How immune resilience and salutogenesis promote disease resistance and longevity

By Dr. Priyom Bose, Ph.D.Reviewed by Benedette Cuffari, M.Sc.Apr 28 2025

Scientists spotlight salutogenesis and the TCF7 gene as powerful tools to fight inflammation, boost longevity, and prevent age-related disease.

Study: The 15-Year Survival Advantage: Immune Resilience as a Salutogenic Force in Healthy Aging. Image Credit: ORION PRODUCTION / Shutterstock.com

A recent Aging Cell study examines how salutogenesis, the active production of health through immune resilience (IR), resists disease.

What is salutogenesis?

Inflammatory processes are essential to protect host organisms against infection and other invading pathogens. Despite its important role in maintaining homeostasis, dysregulated immune function can increase the risk of various diseases including cancer. This dichotomous nature of inflammation as both a defender and potential driver of disease underlies its complex role in health and disease.
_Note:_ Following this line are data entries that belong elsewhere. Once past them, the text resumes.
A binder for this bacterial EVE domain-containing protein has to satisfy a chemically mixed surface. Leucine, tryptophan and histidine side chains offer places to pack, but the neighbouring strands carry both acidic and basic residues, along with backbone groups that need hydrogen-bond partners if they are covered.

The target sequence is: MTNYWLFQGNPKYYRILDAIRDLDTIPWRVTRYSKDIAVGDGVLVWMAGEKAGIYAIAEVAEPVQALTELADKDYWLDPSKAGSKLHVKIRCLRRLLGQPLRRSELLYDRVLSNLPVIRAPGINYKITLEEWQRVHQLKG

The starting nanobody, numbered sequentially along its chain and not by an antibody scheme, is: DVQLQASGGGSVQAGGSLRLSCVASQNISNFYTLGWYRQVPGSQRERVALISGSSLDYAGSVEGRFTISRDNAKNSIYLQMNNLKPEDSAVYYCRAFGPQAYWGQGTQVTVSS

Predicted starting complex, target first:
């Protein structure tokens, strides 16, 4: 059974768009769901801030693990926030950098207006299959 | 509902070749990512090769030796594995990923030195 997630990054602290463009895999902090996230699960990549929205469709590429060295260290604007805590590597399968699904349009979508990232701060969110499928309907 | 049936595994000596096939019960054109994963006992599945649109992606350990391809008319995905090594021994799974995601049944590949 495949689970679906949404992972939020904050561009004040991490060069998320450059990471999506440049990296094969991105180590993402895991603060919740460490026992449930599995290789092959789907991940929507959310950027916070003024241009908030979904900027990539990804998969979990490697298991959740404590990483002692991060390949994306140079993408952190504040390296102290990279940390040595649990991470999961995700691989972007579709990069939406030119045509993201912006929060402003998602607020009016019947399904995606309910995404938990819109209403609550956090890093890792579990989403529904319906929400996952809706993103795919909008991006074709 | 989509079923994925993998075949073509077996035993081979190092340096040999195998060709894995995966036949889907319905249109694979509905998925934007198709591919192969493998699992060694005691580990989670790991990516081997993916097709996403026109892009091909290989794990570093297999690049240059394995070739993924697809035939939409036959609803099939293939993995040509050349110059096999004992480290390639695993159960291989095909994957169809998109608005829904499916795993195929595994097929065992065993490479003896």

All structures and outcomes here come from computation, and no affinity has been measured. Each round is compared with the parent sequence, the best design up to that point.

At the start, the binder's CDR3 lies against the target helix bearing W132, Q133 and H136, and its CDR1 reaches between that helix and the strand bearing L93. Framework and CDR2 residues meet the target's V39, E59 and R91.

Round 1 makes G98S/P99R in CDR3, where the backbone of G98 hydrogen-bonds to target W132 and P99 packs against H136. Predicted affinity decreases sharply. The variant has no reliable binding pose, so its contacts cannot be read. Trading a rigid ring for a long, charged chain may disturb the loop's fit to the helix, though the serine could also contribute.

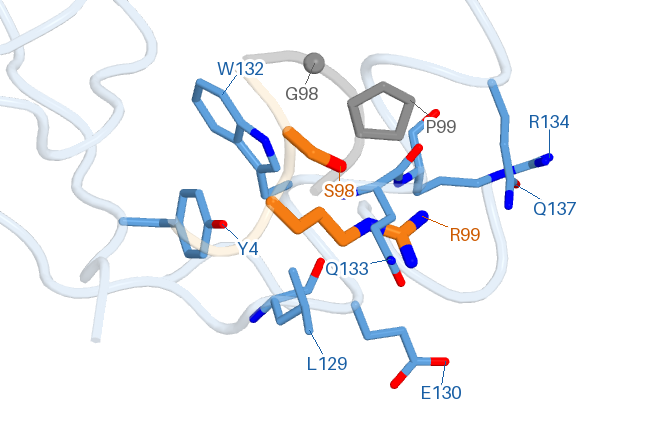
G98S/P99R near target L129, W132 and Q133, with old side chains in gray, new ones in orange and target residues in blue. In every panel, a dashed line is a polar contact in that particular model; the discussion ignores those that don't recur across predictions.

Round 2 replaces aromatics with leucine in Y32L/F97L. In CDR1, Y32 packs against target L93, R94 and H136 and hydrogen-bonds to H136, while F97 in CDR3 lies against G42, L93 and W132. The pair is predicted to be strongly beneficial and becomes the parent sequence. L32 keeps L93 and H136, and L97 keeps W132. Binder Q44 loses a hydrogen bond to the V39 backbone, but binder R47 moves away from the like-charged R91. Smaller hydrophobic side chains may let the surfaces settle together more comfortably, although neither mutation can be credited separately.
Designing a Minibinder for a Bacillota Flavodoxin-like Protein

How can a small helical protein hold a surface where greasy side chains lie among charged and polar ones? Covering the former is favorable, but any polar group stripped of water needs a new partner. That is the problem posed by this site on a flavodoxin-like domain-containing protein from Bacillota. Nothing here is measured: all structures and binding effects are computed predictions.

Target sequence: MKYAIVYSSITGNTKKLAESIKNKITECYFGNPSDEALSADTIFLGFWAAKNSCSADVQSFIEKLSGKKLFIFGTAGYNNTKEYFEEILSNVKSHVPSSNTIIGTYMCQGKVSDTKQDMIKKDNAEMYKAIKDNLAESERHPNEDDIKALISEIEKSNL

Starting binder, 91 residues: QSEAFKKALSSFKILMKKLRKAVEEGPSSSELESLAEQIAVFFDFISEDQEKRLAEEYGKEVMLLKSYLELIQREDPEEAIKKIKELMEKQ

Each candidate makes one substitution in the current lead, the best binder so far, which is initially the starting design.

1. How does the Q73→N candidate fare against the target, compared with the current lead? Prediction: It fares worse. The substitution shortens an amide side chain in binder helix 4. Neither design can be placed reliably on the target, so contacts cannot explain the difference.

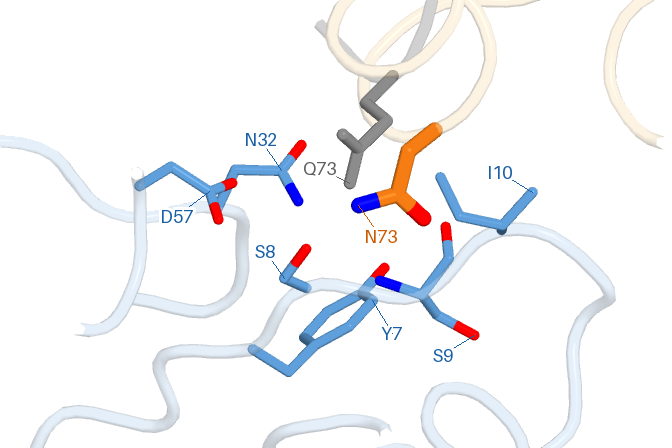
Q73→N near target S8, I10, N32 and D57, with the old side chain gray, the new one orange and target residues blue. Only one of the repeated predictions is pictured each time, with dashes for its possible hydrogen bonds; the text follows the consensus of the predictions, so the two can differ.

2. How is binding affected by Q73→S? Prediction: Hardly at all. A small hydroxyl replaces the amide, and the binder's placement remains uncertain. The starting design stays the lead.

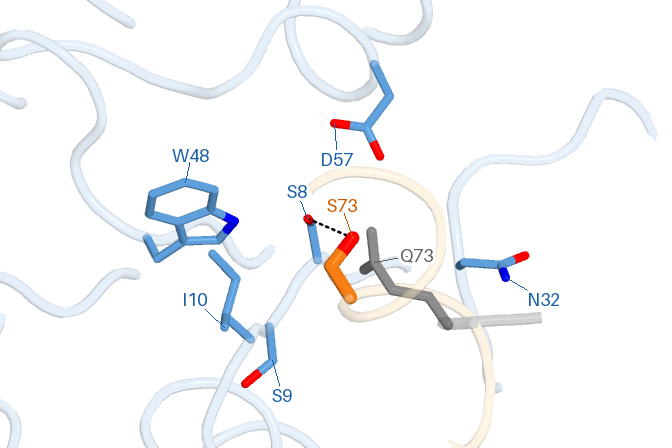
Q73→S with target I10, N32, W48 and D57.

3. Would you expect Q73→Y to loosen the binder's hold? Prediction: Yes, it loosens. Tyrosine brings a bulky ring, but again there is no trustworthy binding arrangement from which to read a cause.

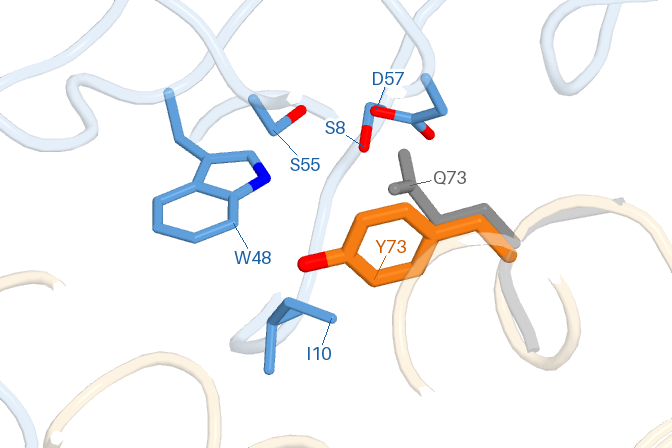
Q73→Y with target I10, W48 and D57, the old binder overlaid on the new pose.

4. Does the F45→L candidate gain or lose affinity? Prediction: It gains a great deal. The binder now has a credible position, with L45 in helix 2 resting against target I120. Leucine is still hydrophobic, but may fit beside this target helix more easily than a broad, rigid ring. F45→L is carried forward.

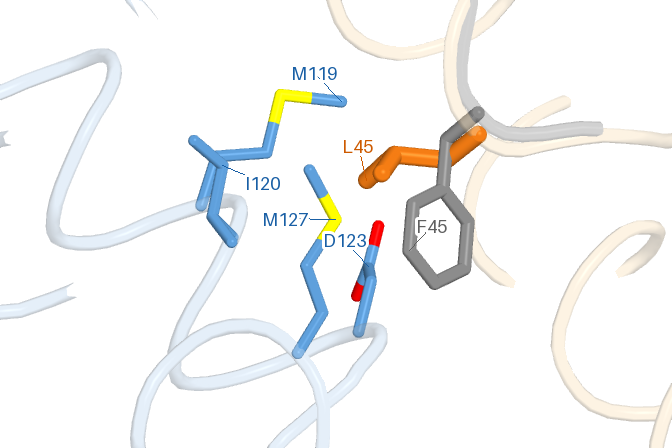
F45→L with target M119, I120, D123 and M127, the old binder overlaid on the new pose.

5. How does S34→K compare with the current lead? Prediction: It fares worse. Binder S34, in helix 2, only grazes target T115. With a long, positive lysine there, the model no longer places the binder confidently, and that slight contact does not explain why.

To elucidate the role between aging, mortality and immunity, the researchers of the current study developed an integrated four-dimensional evolutionary framework that considers immune robustness, inflammatory stressors, salutogenesis, and immune resistance (IR).  

Immune robustness refers to the ability of hosts to neutralizes pathogens while minimizing tissue damage, inflammatory stressors activate immune responses. In the event that immune robustness fails, chronic low-grade inflammation, which is often referred to as inflammaging, immune senescence, and accumulation of senescent cells can arise, all of which accelerate biological aging and morbidity.
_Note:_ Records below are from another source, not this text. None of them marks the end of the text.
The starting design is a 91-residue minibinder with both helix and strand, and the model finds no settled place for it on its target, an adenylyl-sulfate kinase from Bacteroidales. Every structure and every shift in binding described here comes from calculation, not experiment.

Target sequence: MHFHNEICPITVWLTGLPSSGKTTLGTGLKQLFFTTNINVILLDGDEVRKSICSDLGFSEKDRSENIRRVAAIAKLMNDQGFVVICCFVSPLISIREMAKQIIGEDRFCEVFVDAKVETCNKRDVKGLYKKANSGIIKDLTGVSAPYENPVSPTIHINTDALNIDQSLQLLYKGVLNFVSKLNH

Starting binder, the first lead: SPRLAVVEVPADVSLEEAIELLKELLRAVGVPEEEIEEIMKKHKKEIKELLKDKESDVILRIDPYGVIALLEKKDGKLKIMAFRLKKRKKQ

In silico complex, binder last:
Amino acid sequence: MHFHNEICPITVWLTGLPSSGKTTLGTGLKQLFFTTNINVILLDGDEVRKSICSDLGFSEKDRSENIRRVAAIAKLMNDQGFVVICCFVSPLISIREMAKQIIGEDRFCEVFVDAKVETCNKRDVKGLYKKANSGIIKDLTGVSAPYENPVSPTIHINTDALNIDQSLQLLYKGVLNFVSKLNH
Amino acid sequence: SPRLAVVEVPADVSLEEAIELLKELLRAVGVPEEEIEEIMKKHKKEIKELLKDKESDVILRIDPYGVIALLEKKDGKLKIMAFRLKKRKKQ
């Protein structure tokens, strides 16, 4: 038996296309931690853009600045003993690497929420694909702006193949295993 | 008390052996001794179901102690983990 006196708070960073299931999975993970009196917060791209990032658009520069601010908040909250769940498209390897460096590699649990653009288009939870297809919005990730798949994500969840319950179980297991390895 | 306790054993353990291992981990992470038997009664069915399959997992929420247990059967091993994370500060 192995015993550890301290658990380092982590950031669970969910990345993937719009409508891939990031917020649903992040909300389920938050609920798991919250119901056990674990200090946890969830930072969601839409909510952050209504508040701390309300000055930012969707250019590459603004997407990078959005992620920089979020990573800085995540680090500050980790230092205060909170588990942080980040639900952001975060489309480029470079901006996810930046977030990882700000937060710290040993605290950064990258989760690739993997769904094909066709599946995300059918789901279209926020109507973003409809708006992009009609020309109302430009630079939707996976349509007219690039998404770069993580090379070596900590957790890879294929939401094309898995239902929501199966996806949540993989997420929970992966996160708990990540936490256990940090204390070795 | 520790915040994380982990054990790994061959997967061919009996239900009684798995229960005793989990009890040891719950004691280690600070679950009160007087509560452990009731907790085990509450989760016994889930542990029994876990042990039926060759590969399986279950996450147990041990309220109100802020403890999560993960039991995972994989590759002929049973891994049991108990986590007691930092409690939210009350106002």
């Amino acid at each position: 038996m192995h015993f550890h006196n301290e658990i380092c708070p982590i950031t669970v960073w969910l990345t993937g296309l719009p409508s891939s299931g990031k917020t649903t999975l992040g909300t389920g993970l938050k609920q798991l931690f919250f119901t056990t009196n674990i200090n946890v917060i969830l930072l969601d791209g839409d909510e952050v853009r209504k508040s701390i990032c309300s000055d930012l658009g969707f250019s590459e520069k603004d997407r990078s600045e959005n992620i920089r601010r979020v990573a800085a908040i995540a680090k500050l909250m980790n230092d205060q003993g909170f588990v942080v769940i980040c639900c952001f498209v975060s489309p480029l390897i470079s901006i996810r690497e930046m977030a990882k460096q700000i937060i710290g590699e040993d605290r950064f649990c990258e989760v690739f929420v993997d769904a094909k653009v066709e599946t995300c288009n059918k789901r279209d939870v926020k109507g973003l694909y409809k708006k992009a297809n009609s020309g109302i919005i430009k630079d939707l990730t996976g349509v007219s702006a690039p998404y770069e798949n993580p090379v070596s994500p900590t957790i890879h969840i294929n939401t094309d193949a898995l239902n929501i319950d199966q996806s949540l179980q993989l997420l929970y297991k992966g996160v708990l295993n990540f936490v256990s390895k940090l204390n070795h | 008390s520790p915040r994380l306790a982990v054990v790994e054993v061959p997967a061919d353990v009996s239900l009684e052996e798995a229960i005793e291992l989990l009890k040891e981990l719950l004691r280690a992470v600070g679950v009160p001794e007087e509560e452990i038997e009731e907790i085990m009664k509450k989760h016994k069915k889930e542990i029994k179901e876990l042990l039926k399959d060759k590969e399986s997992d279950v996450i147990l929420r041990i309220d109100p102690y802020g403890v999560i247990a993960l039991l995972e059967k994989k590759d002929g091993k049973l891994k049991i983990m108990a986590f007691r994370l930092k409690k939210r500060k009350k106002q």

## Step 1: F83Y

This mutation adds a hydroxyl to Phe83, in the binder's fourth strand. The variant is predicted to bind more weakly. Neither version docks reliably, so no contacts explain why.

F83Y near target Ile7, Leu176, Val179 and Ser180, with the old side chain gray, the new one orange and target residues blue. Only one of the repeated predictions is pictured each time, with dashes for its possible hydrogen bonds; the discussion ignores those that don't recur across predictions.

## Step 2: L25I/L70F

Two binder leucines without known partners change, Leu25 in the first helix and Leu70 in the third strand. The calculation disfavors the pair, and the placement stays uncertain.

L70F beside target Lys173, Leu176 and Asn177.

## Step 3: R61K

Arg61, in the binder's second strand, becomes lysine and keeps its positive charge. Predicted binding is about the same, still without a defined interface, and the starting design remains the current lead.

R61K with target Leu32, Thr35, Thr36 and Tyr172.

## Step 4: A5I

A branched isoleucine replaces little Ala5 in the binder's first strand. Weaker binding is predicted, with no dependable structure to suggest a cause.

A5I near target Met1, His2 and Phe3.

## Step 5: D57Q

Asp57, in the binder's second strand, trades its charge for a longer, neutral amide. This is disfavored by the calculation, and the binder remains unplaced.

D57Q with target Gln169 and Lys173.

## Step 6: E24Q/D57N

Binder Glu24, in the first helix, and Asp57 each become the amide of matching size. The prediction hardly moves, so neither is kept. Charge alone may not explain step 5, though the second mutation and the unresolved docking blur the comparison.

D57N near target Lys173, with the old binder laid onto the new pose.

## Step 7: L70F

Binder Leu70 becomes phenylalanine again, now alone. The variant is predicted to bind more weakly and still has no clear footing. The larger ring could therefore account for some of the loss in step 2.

Salutogenesis encompasses the different cellular mechanisms that counteract aging-related pathologies to increase an individual’s lifespan. Thus, premature mortality could be driven by the failure to sustain salutogenic adaptations.

About the study

The current study included blood samples obtained from approximately 17,500 participants who were exposed to various inflammatory challenges throughout their lifespan. Both CD8+ and CD4+ T-cell levels were measured from these samples to classify each individual’s immune health grade (IHG). Both IHGs and the presence of IR-associated gene expression signatures were used to quantify each individual’s IR.

Gene expression signatures were categorized as positive or negative salutogenesis readouts. Positive salutogenesis readouts reflected gene expression signatures that were associated with slower immune aging, extended lifespan, and the presence of immunocompetence-related genes. Comparatively, negative salutogenesis comprised gene signatures associated with increased inflammaging, senescent cell burden, and increased expression of inflammation-related genes.

The impact on both IR metrics and salutogenesis status was then correlated with clinical health outcomes among a cohort of individuals with and without a history of the coronavirus disease 2019 (COVID-19).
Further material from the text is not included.